In theory this would mean that a (Small) 200 Ib bodybuilder could experience a net gain in lean mass tissue daily of 363.6 grams (200 Ib x 1 .818 = 363.6 grams) if the catabolism side of the anabolic/catabolic ratio were reduced 100%. That would result in a net gain of about 24 lbs of lean tissue in a month. Of course this is not only impossible, it would also be very unhealthy.
But… we did decrease the catabolic side of the ratio enough to not only put an end to cortisol induced post AAS cycle lean mass tissue loss, but in many beasts cases we actually augmented gains while “off-cycle”.
My experience was that estrogen is an evil hormone during AAS protocol exit periods or when an athlete was attempting to maintain a reasonably lean musculature and significant muscle mass during off-periods. Most readers realize that estrogen seriously inhibits HPTA function and therefore inhibits natural/endogenous androgen synthesis in the male body (female don’t have testes).
So it should be obvious to the non-cross dressing reader that elevated estrogen levels and suppressed androgen levels post-cycle resulted in far more than “shrunken nuts syndrome” and female pattern fat deposits.

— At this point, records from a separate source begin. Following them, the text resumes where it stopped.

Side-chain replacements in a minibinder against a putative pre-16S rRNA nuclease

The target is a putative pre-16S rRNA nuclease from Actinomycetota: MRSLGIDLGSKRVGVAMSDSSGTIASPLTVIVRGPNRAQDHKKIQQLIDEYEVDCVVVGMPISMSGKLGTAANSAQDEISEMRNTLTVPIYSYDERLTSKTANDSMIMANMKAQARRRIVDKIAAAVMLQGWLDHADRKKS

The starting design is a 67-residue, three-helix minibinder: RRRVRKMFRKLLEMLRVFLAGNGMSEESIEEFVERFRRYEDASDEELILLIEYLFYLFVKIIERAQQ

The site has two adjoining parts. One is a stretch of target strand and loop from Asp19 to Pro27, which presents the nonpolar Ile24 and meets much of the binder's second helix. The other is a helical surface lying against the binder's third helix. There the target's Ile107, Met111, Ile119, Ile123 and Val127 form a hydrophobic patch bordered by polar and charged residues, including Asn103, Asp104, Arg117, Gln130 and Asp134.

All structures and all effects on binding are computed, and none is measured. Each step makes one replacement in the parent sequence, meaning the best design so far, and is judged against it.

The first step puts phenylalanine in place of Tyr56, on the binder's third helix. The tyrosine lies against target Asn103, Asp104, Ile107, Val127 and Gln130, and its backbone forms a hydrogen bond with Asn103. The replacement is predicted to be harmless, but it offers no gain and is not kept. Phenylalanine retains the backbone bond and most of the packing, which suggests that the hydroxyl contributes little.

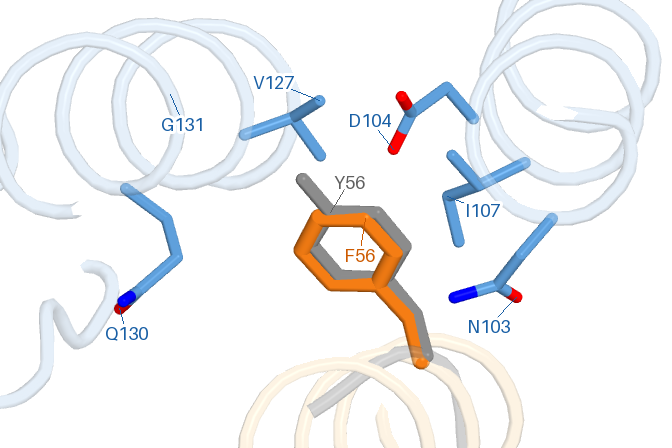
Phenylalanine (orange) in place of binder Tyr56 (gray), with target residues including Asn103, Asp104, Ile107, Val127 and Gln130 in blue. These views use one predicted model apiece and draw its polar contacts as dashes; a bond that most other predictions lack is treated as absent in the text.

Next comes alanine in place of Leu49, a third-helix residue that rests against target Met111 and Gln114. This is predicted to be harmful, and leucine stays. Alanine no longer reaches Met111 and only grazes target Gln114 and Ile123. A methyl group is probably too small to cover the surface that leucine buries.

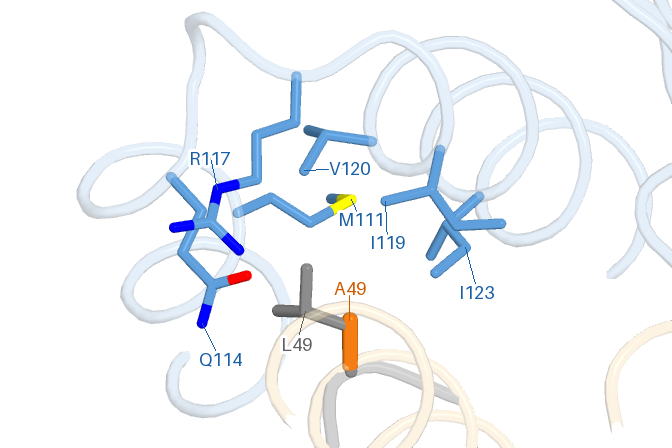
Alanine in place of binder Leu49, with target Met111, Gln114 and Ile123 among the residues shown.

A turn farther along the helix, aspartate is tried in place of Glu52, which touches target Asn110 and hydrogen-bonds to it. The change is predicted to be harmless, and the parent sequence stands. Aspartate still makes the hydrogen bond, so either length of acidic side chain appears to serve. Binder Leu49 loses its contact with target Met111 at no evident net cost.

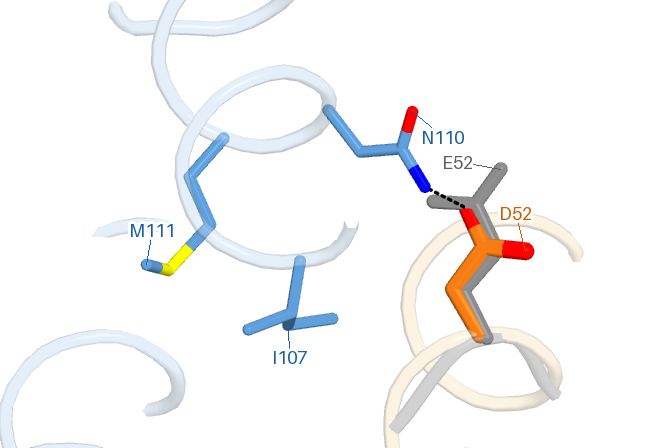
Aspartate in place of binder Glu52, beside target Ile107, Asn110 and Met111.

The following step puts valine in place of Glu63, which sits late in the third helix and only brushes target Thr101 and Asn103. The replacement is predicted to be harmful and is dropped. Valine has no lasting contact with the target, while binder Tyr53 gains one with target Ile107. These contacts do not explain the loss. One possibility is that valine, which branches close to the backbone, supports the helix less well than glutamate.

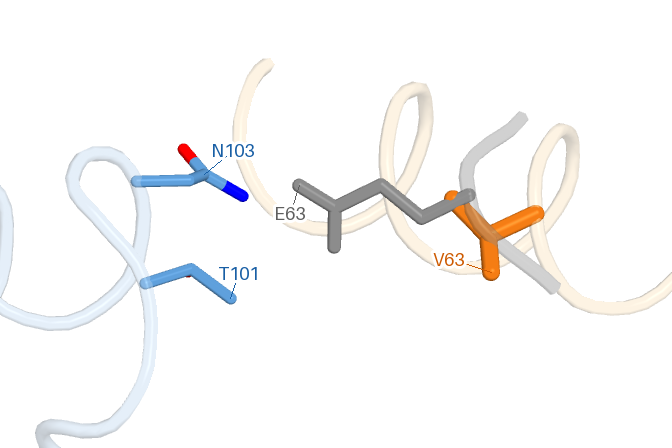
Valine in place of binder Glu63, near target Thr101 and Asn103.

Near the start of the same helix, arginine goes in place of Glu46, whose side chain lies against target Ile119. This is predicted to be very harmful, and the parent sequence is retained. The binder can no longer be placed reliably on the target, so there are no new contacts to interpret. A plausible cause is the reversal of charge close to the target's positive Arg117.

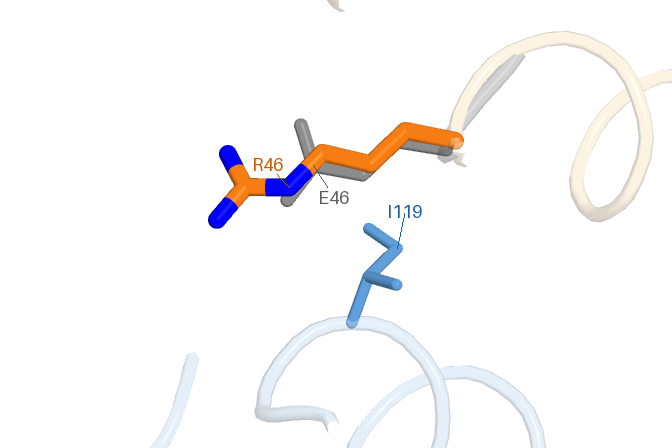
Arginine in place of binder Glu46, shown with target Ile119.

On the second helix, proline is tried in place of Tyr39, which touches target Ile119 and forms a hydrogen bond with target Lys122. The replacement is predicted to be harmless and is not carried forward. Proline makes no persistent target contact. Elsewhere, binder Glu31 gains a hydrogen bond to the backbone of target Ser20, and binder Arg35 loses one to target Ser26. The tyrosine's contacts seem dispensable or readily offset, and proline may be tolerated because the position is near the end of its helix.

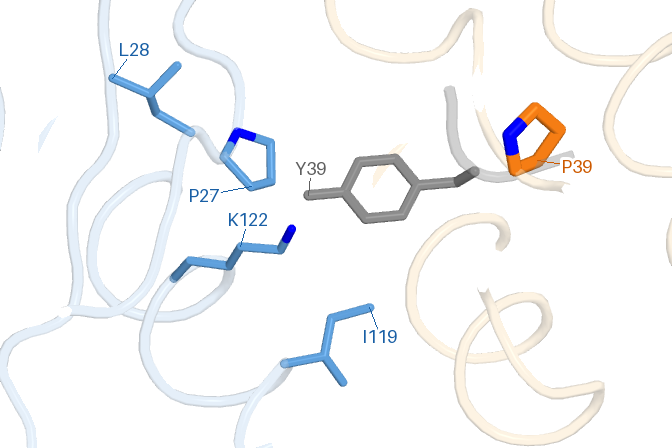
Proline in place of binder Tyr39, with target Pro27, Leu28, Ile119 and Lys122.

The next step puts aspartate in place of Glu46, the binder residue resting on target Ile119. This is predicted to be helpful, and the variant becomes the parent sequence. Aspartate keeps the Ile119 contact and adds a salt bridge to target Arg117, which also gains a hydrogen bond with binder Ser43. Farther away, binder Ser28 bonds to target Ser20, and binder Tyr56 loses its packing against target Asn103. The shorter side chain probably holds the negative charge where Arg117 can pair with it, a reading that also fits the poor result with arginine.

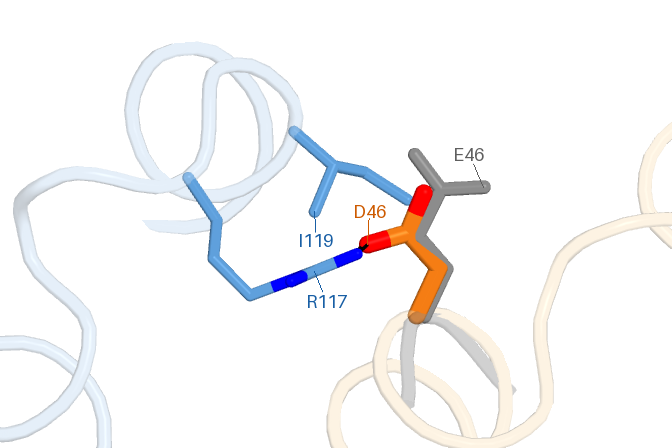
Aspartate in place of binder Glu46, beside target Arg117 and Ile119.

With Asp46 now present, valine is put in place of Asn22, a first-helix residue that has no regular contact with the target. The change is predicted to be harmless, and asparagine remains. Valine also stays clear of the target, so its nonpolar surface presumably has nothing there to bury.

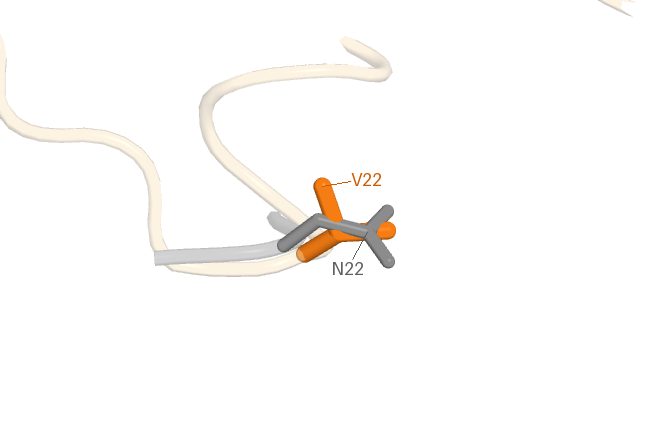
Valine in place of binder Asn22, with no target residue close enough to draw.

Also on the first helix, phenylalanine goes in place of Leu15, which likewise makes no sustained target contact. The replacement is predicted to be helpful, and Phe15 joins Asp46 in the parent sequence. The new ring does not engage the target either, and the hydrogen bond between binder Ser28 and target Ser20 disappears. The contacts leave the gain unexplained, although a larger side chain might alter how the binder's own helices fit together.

"Normal or above endogenous androgen production and post-cycle lean mass tissue retention/addition (Yes, I said “addition”) was dependent upon the suppression and subsequent system clearing of estrogen.
Cortisol/Estrogen Suppression Phases had helped to create the amazing monsters of the new era. Many of these monsters would not have been able to retain anywhere near the freak-status viewed today if not for the ability to arrest run-away catabolism and fat accumulation either naturally occurring or resulting from Action/Reaction Factors of chemical muscle enhancement.

The cycle calls for:
Day 1
180 mg of Trilostane/50-150mg of Proviron
Day 2
Nolvadex 30 MG and Proviron 50-150 MG

You run this for 22 days,one EOD.

Trilostane inhibits 3-beta hydroxysteroid dehydrogenase delta 5-4 isomerase and was never utilized longer than 28 days (2 on/2 off) or with any related prohormone substance dependent upon 3-BHSD since it also inhibited their conversion. But the stuff did do a great job on inhibiting cortisol. Obviously, Trilostane was taken in 60 mg divided daily dosages.
Due to Trilostane’s 3-beta inhibiting properties an “androgenic”-estrogen inhibitor such as Proviron or 4-OH Testosterone was utilized to elevate androgen levels daily, while 10 mg AM, 20 mg PM of Nolvadex suppressed estrogen activity with a 2 day on-2 day off protocol. When this protocol was utilized following a Max Androgen or AAS site injection phase, Frank began administration on the first day of the last active week of that phase.
By now, you are aware that this refers to the period when the AAS plasma level was ramping down. And that all Cortisol/Estrogen Suppression protocols have been successfully layered over any AAS cycle. But what about post-cycle feed-back loops? Simple: We began by the last week of activity.

You know what I think.

I can’t comment on that protocol but Retain and PS seems to do just fine for cortisol control and combining that with proviron makes gains very keepable. IMO ALR cycle outlines are very useful for someone looking to progress from cycle to cycle.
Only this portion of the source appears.